Отец Вассиан посчитал за должное проявить скромность и отклонить столь лестный комплимент.
– Ну, не столь уж умен и добр, конечно, но спасибо. Поздравляю.
– Буду рад, если прочтете и выскажетесь. Оцените со всей взыскательностью.
– Непременно. Это ваша первая? Вы же раньше, помнится, книг не писали.
– Не писал, как вы верно заметили. Но тут, знаете ли, взяло за живое, и решил разобраться с кое-какими наболевшими вопросами. А то жена с сыном: что ты нам все за ужином об этом твердишь? Ты книгу напиши, раз такой умный. Вот и написал, насколько ума хватило. Для жены и сына. Ну, и вам решил преподнести. И еще кое-кому, может, в Серпухове, стольном, так сказать, граде.
– Уж не владыке ли Филофею?
– Ему, ему.
– Он, правда, слишком обременен заботами и всякими обязанностями, чтобы за книгами успевать следить. Прочтет-то навряд. Но на полку уж точно поставит. На самое почетное место. Знакомы с ним?
– Бывал. Даже разок исповедовался. Слава богу, владыка поправился, а то все не принимал. Сидел взаперти. Травами от хвори отпаивали.
– И с какими же вопросами вы тут разбираетесь? Позвольте полюбопытствовать. – Отец Вассиан надел маленькие очки, чтобы внимательнее разглядеть книгу.

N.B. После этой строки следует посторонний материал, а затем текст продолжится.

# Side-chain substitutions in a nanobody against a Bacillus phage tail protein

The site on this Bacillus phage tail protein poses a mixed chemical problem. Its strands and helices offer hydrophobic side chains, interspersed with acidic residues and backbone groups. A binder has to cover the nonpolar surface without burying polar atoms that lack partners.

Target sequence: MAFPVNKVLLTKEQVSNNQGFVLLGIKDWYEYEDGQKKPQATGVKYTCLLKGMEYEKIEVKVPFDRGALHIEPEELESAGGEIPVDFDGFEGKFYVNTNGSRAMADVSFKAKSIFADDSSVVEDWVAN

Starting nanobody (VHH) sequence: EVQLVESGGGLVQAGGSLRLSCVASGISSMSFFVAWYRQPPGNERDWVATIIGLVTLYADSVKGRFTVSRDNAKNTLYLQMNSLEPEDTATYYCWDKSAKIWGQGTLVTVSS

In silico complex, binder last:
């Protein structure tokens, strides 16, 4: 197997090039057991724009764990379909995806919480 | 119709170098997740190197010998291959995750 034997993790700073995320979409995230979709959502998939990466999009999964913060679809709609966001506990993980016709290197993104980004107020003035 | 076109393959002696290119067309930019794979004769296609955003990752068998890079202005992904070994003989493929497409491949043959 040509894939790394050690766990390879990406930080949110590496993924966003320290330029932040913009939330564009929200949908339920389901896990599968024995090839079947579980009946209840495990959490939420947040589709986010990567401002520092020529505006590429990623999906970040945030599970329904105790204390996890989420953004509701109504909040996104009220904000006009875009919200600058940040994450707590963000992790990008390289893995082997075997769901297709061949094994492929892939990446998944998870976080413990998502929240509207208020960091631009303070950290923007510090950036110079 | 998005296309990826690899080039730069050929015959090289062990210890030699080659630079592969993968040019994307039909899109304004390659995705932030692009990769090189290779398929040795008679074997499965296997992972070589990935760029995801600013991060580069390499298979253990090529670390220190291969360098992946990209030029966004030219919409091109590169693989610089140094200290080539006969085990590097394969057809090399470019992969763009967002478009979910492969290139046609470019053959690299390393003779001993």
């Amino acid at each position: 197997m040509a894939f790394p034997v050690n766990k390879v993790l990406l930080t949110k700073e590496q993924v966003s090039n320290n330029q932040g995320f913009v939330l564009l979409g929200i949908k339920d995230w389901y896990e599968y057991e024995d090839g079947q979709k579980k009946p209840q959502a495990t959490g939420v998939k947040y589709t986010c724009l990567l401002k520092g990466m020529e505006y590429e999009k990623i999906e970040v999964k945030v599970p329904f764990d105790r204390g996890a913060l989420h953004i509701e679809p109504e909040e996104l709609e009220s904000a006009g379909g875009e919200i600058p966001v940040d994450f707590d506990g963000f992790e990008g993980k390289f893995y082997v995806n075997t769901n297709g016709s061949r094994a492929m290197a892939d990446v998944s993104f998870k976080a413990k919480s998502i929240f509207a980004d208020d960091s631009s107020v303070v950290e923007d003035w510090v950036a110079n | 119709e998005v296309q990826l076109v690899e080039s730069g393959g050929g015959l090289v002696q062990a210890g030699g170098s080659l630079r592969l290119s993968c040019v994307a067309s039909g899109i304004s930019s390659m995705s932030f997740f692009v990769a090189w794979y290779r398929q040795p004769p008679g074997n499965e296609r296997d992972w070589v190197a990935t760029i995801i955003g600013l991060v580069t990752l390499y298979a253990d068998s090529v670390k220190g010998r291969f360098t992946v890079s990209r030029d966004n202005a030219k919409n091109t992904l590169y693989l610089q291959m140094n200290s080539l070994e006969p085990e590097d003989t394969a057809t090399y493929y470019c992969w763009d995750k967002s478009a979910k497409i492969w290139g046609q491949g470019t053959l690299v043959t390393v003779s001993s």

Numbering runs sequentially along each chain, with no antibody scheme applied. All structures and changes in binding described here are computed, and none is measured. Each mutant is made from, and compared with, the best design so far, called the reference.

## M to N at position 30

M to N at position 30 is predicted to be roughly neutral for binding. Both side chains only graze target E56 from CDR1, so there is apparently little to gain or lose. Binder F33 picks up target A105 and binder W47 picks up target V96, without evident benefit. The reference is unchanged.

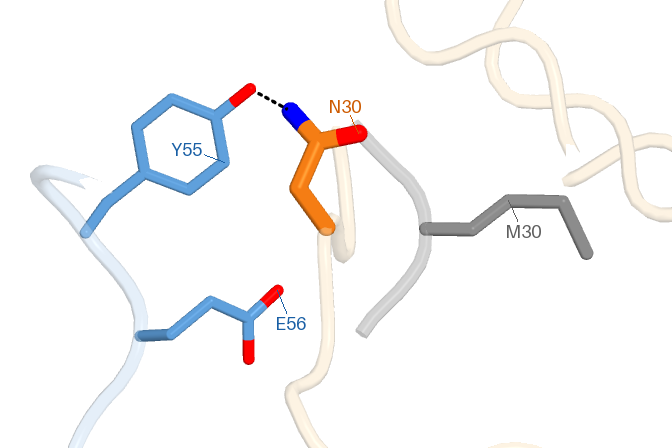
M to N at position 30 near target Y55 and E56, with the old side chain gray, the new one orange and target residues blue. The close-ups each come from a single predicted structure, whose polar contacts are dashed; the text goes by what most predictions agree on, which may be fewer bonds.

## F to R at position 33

– Вопросами-то? Смею думать, церковными, но разбираюсь исключительно с позиций здравого смысла.
– Образование имеете?
– Коммерческое в основном, хотя много чего читал, самого разного.
– А благословение, надеюсь, взяли?
– Зачем? Я сам себе хозяин. Вольный стрелок.
– Да, сейчас новые хозяева жизни появились, но как же без благословения и соответствующего образования богословские книги писать? – Отец Вассиан с недоумением поднял рыжие треугольники бровей. – Простите, не совсем понимаю.
Он озабоченно снял и спрятал очки.
– Я же не для издательства патриархии писал. Пороги не обивал, просителем никогда не был. Сам имею средства для издания. В средствах, слава богу, не ограничен.
Тут Вассиан Григорьев почувствовал, что самое время задать вопрос, давно вертевшийся на языке. Но для начала решил еще подбросить угольку в топку, поднажать и польстить:
– Большому кораблю, как говорится. Извиняюсь, что дерзаю напомнить. Вы обещали с ремонтом помочь – придела Святой Троицы. Внести свой вклад.
– Святой Троицы? Так я своей книгой вклад вношу. В осмысление, так сказать… – Ольшанский позволил себе улыбнуться, намекая, что один и тот же вклад может быть с одинаковым успехом внесен в разные области.
Но отец Вассиан не уловил намека.
– Ну, а в материальном смысле? Денежном?
Тогда Ольшанский, сохраняя на лице улыбку, понизил голос и произнес с внушительной серьезностью:
– Составьте мне смету. Пожертвую на ремонт, как обещал. И вот еще что… новый мерседес освятить хотелось бы. Тот, что пока в гараже стоит. И нас с женой повенчать, если можно. Брак-то у нас законный, но, увы, не церковный. Вот моя любезная Жанна Васильевна и сетует: как же так, мол, не венчаны, отстали от моды. Она хотела у католиков венчаться, но я отговорил. Все-таки православие нам ближе. Что нам эти католики!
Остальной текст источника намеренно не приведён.